Question: There are 10 girls and 8 boys in a class room including Mr. Ravi, Ms. Rani and Ms. Radha. a list of ...

Question

There are 10 girls and 8 boys in a class room including Mr. Ravi, Ms. Rani and Ms. Radha. a list of speakers consisting of $8$ girls and $6$ boys has to be prepared. Mr. Ravi refuses to speak if Ms. Rani is the speaker. Ms. Rani refuses to speak if Ms. Radha is a speaker.
The number of ways the list can be prepared is?
$A)202$
$B)308$
$C)567$
$D)952$

Answer 1

Solution

Since the question is to find the number of ways, we are going to use permutation and combination methods which we will study on our schools to approach the given questions to find the number of ways since the number of permutations of r-objects can be found from among n-things is ${}^n{p_r}$ where p refers to the permutation. Also, similarly, for combination we have r-objects and among n-total things are ${}^n{C_r}$ .
Formula used: ${}^n{C_r} = \dfrac{{n!}}{{r!(n - r)!}}$

Complete step-by-step solution:
Let the question is to find the different number of ways hence we use only a combination method to approach the given question.
Case1: When Ms. Radha is the speaker.
Ms.
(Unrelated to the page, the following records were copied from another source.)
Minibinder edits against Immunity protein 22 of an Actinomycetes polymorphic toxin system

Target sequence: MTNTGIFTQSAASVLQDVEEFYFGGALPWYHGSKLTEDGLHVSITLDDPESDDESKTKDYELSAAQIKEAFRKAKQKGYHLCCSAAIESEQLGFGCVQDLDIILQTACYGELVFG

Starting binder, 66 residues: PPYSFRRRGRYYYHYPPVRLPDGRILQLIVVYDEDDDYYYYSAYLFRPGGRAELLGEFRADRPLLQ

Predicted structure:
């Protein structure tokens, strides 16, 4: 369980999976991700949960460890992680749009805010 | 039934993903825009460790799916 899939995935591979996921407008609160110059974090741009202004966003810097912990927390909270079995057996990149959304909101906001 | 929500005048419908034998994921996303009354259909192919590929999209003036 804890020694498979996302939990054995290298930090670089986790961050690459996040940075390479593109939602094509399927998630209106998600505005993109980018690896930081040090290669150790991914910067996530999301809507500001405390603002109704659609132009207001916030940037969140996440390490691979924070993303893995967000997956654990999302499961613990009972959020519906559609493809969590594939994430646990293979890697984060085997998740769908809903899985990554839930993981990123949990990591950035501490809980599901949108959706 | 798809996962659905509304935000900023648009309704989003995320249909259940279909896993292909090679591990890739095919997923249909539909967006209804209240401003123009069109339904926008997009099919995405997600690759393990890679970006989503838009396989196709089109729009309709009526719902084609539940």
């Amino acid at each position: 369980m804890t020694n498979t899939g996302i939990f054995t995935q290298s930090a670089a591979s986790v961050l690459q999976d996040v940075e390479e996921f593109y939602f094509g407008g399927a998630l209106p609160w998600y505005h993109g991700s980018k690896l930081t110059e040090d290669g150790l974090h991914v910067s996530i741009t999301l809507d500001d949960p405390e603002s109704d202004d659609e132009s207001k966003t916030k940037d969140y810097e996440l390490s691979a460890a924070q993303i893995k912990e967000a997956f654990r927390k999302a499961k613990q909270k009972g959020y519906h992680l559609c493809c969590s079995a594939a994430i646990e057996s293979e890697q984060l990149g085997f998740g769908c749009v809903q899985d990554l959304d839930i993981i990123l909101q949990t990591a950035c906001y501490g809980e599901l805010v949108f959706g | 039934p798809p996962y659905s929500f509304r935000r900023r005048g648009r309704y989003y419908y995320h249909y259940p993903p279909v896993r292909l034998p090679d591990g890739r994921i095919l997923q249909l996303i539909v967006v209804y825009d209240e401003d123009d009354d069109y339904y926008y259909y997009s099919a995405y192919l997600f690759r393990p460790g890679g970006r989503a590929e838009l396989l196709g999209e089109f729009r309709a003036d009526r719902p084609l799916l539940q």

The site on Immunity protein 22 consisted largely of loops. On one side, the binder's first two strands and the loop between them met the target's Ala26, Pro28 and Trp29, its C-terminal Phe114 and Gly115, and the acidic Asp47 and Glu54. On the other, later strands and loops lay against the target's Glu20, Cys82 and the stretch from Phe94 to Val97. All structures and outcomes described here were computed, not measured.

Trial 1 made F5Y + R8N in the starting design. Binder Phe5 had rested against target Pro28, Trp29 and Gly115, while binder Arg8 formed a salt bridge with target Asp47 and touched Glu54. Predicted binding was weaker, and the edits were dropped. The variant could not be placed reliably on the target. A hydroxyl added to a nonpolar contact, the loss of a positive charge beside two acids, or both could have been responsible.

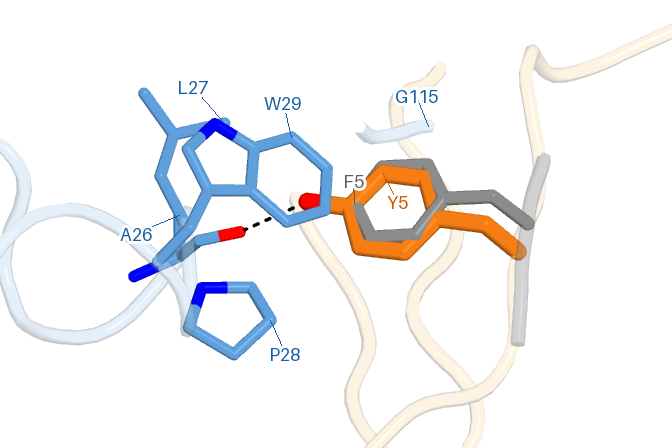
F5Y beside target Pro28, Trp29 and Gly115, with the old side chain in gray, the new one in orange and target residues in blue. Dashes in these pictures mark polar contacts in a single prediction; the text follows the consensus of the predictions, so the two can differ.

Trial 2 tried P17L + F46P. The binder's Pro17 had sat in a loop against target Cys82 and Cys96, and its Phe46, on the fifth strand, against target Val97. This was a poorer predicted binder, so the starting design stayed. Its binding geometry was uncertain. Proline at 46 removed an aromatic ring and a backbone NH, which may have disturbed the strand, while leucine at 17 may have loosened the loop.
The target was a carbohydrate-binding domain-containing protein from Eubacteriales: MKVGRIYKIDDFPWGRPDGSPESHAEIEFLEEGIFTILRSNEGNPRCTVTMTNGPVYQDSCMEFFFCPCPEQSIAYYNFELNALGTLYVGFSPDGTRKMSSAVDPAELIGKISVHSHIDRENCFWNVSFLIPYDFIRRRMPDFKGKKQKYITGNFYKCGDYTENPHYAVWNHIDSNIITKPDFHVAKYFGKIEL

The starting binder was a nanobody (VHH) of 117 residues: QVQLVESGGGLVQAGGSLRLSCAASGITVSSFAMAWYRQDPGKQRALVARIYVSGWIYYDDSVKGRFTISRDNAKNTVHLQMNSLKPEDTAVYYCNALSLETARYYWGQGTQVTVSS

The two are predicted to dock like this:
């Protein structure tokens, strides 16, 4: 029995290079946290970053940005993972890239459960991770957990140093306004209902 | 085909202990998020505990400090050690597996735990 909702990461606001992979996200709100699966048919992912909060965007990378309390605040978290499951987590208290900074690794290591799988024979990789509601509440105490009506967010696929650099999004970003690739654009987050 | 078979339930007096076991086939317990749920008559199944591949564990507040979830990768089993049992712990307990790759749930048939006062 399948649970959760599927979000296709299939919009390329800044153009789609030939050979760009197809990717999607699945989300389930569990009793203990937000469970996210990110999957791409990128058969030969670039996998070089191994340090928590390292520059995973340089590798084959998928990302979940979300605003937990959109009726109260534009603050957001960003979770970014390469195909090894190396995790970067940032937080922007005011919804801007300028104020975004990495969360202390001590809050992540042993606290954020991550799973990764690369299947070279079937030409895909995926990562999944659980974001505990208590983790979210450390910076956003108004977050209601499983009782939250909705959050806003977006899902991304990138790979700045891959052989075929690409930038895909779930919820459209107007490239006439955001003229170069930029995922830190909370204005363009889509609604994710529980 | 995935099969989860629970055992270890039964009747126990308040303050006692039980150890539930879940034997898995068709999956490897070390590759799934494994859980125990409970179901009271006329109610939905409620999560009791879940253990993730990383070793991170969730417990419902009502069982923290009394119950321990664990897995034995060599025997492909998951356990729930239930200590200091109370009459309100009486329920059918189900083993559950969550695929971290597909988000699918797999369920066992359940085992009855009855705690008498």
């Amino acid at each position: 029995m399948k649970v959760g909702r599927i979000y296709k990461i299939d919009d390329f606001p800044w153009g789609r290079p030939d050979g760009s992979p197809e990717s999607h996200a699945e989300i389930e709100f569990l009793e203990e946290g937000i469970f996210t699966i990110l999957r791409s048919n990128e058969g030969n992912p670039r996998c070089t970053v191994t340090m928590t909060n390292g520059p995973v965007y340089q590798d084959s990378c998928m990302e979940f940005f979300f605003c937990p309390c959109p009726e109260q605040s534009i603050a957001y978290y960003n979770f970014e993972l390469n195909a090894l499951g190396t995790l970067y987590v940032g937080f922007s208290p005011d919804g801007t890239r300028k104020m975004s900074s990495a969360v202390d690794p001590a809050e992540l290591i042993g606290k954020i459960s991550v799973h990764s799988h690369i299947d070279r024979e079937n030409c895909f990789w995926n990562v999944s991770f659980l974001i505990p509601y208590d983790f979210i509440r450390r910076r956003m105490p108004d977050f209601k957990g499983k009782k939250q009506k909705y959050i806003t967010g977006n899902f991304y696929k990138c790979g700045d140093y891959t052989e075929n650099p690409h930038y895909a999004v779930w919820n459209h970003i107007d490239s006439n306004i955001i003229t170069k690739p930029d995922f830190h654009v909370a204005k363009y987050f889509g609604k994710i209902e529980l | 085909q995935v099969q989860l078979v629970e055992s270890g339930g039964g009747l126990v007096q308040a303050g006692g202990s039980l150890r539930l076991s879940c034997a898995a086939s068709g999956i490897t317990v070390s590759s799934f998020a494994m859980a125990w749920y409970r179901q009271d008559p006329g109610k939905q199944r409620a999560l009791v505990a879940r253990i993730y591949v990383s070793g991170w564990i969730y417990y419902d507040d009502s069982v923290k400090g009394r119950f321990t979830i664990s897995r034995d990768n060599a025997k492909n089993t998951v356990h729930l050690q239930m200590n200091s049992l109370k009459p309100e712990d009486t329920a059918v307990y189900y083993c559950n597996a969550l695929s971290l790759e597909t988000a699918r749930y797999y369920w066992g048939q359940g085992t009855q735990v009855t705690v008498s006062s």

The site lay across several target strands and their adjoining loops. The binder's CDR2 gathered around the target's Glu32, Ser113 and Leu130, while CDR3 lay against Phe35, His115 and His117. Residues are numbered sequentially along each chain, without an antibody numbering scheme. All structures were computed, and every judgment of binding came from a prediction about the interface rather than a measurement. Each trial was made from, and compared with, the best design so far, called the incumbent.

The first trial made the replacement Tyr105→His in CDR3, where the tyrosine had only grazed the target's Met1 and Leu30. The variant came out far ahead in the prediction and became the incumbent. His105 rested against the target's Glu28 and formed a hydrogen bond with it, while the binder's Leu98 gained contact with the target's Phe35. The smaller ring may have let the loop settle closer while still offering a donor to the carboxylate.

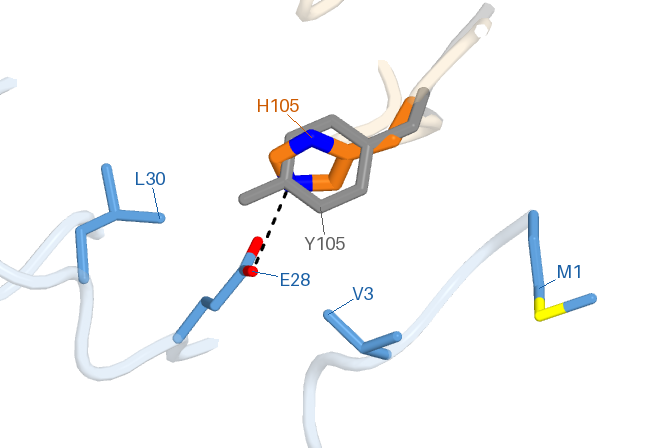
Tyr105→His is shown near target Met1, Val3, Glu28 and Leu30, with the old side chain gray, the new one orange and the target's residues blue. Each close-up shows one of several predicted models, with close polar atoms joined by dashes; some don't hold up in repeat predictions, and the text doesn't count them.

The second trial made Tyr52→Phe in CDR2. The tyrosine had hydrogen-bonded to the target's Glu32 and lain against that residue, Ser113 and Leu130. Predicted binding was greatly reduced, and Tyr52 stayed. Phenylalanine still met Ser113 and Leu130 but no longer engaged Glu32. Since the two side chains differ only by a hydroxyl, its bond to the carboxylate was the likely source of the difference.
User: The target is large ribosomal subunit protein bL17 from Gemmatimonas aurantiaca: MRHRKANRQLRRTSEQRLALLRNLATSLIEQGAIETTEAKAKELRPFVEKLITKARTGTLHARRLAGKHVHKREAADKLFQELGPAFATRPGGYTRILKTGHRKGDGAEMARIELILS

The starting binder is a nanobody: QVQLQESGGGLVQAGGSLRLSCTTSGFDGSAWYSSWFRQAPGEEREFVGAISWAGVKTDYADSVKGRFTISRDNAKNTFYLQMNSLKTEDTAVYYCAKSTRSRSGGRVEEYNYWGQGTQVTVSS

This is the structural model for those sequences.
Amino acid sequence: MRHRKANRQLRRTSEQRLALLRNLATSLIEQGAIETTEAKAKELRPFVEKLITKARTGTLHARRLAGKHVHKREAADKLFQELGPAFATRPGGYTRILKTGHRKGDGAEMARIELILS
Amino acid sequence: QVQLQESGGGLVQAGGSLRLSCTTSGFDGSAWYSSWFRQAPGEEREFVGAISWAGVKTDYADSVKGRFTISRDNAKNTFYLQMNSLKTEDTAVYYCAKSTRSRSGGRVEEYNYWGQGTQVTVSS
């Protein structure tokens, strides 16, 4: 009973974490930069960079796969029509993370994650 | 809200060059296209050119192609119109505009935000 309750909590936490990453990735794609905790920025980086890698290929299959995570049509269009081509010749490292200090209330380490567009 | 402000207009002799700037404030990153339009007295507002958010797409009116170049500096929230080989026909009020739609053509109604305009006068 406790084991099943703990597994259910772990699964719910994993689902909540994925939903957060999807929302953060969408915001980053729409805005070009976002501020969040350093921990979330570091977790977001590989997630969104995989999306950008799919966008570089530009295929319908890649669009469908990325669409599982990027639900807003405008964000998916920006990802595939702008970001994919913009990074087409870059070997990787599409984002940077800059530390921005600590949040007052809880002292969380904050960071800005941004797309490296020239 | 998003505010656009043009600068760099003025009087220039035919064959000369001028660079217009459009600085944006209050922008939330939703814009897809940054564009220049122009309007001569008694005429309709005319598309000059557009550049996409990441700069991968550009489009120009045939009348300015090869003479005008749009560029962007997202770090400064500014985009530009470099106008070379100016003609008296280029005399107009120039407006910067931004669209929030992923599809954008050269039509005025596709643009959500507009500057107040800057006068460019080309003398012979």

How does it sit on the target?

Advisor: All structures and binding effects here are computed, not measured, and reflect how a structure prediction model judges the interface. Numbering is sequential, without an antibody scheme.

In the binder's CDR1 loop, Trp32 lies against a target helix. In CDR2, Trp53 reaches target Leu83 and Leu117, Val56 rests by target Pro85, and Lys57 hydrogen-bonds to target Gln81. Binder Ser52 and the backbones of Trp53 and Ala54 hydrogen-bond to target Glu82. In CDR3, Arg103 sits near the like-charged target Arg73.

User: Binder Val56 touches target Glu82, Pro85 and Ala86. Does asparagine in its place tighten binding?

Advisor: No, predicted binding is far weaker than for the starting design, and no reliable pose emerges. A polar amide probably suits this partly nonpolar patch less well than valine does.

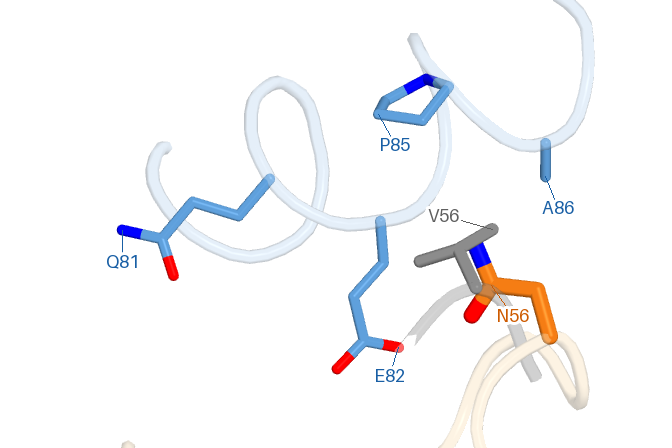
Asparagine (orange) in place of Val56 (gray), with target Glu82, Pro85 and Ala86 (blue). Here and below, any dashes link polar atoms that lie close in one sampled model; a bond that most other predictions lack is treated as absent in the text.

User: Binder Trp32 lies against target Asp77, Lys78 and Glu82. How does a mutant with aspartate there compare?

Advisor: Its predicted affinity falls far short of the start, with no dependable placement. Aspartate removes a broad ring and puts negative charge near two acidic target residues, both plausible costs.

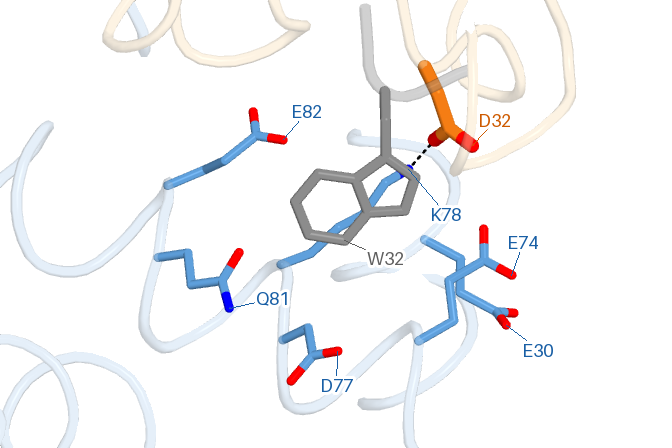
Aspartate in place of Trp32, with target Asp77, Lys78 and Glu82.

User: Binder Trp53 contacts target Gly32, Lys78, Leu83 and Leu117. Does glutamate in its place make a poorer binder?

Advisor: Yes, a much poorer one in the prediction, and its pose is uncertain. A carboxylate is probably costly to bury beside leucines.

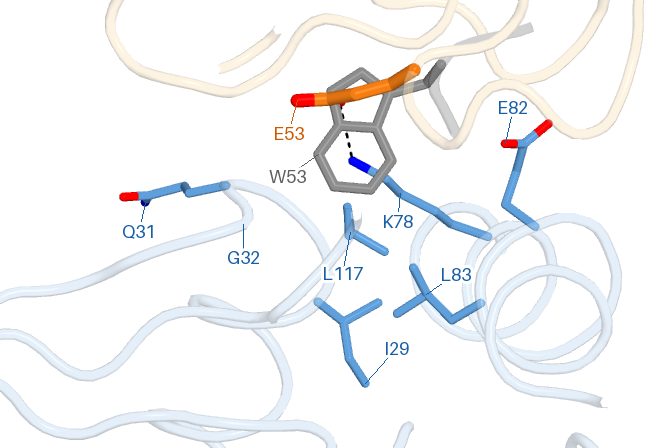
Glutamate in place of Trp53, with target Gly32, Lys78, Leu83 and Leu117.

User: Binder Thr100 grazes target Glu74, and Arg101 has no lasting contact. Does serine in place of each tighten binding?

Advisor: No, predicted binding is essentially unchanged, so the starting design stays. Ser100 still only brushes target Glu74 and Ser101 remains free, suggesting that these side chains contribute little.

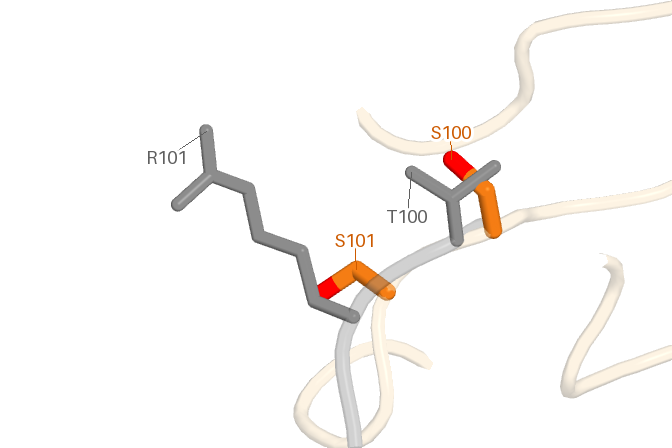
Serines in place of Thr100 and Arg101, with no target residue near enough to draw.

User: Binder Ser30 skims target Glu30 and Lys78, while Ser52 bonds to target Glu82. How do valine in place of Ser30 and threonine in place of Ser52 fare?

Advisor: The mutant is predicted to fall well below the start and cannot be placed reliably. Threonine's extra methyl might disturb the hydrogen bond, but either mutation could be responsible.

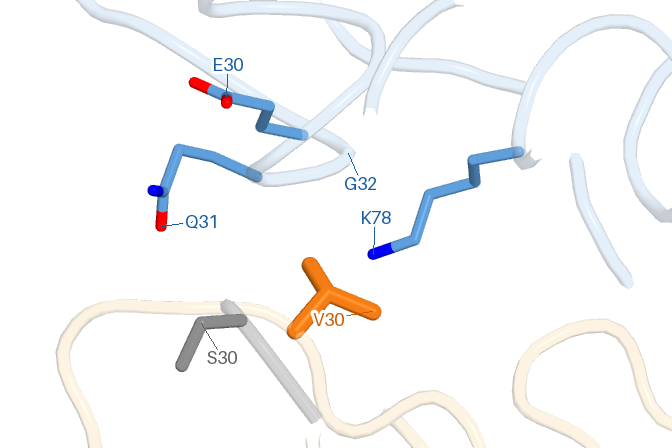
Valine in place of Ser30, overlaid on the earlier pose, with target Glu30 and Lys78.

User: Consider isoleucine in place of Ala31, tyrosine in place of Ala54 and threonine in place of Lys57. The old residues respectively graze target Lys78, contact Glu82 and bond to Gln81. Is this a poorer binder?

Rani would not speak. In this case, the total number of selected girls are only seven out of eight girls (Radha is the speaker and Rani will not speak, so Radha will be one speaker and we need to select the balance of seven from the remaining eight unknown girls)
But for boys it has not changed and remains at six out of eight.
Thus, we get, ${}^8{C_7} \times {}^8{C_6} = \dfrac{{8!}}{{7!1!}} \times \dfrac{{8!}}{{6!2!}}$
Further solving this we get, ${}^8{C_7} \times {}^8{C_6} = 8 \times 28 \Rightarrow 224$
Case2: When Ms. Radha is not the speaker, but Ms. Rani is the speaker, Ravi would not be speaking
In this case, we have the select the balance girls in seven out of eight (since Rani is the speaker and Radha is not, so two is done)
For boys, we have six out of seven (since Ravi is not the speaker)
Thus, we get, ${}^8{C_7} \times {}^7{C_6} = \dfrac{{8!}}{{7!1!}} \times \dfrac{{7!}}{{6!1!}}$
Further solving we get, ${}^8{C_7} \times {}^7{C_6} = 8 \times 7 \Rightarrow 56$
Case3: In this case, Neither Ms. Radha nor Rani is the speaker (if Radha speaks then Rani will not if Rani speaks then Radha will not)
There are eight girls out of eight girls. And for boys, there will be no change.
Thus, we get, ${}^8{C_8} \times {}^8{C_6} = \dfrac{{8!}}{{8!0!}} \times \dfrac{{8!}}{{6!2!}}$
Further soling we get, ${}^8{C_8} \times {}^8{C_6} = 28$
Hence in total we get $224 + 56 + 28 = 308$ ways.
Hence option $B)308$ is correct.

Note: If there is no restriction like Mr. Ravi refuses to speak if Ms. Ravi is the speaker. Ms. Rani refuses to speak if Ms. Radha is a speaker. We are simply able to apply the formula using the information that there are $10$ girls and $8$ girls that need to speak and from $8$ boys, $6$ boys have to speak.
Thus, we get from the combination formula for the total number of ways is ${}^{10}{C_8} \times {}^8{C_6}$
Which can be repressed as ${}^{10}{C_8} \times {}^8{C_6} = \dfrac{{10!}}{{8!2!}}\dfrac{{8!}}{{6!2!}} = 1260$ (after the simplification)
Thus, we get $1260$ ways if there is no restriction.